--- START ---
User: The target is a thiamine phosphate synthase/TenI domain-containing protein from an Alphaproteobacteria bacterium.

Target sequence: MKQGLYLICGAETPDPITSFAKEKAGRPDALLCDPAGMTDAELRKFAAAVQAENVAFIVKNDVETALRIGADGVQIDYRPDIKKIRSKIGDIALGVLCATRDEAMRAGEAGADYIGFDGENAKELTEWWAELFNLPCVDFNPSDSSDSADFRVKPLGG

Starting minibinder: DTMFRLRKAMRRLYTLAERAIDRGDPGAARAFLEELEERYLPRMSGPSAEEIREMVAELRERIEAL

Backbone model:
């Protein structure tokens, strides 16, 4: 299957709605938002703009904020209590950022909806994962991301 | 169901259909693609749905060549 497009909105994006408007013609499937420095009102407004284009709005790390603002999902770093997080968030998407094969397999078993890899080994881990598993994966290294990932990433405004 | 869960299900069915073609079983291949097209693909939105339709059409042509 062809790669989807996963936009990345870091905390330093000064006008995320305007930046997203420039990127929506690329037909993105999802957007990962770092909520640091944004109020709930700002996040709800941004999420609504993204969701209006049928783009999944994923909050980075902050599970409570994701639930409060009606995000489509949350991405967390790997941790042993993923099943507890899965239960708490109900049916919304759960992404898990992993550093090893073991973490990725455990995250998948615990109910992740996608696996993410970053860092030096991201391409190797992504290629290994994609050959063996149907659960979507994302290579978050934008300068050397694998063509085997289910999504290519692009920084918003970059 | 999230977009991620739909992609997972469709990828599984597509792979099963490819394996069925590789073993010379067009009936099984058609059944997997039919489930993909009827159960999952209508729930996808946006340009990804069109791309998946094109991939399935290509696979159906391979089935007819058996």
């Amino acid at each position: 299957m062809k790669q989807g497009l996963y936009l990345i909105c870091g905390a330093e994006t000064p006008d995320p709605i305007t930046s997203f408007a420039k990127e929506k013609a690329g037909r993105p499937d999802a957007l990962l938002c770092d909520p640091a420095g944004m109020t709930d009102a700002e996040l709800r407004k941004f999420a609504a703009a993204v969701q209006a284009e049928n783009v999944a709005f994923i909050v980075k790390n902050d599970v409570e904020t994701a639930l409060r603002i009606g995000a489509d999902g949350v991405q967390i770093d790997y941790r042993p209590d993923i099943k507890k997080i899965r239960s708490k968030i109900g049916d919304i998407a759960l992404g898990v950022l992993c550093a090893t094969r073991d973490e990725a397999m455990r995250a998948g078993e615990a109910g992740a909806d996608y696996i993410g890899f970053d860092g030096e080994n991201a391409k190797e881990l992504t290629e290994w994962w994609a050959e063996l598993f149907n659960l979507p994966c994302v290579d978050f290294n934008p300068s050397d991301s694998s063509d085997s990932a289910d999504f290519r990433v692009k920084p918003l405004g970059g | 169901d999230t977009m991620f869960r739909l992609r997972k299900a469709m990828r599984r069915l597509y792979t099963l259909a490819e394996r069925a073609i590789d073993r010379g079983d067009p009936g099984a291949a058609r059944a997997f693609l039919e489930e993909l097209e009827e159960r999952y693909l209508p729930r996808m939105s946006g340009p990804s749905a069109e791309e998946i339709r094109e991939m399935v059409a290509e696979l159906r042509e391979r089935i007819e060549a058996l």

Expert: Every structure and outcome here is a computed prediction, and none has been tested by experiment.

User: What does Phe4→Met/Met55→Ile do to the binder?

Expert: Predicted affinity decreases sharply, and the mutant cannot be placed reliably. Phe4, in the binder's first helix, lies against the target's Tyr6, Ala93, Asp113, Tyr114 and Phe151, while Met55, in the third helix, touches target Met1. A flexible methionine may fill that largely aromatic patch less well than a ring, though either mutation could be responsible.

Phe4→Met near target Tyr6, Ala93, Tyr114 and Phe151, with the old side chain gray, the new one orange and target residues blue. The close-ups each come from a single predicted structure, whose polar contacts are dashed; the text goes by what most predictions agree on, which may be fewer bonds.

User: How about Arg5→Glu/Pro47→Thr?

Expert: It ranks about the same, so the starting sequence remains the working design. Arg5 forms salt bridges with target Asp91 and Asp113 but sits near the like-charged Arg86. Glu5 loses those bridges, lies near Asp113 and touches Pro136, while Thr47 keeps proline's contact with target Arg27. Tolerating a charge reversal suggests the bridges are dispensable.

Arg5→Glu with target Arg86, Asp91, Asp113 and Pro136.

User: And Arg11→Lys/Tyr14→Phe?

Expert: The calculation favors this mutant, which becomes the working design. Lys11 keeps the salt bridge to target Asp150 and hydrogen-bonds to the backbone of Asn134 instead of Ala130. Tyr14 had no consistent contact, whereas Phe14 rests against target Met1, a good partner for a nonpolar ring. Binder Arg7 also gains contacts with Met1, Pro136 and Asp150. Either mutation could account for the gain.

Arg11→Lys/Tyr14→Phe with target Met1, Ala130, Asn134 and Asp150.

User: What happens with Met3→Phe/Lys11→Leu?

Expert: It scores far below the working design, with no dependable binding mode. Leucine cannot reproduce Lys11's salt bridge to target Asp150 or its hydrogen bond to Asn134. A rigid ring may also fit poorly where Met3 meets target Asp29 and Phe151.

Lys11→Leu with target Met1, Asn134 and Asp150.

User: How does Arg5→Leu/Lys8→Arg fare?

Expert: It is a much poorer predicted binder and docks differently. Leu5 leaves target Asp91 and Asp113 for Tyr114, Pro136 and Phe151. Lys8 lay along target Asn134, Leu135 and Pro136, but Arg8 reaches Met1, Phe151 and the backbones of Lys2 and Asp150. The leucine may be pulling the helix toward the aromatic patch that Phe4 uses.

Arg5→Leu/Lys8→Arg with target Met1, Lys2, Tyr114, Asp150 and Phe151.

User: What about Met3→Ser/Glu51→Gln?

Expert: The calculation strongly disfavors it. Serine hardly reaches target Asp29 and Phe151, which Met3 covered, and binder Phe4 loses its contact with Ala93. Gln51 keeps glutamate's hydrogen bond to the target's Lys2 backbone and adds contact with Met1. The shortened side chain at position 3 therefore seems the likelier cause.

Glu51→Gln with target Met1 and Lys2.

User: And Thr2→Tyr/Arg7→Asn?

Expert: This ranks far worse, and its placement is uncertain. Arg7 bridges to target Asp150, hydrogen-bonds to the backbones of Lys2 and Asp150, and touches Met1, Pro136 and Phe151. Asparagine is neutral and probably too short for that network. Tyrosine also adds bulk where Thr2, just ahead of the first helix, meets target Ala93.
--- END ---
Task instructions ▸ Will you return exactly the lines above from the one with "Lys11→Leu with target" down to the one with "Expert: It is", counting both as part of the range?

Completed exercise ▸
Lys11→Leu with target Met1, Asn134 and Asp150.

User: How does Arg5→Leu/Lys8→Arg fare?

Expert: It is a much poorer predicted binder and docks differently. Leu5 leaves target Asp91 and Asp113 for Tyr114, Pro136 and Phe151. Lys8 lay along target Asn134, Leu135 and Pro136, but Arg8 reaches Met1, Phe151 and the backbones of Lys2 and Asp150. The leucine may be pulling the helix toward the aromatic patch that Phe4 uses.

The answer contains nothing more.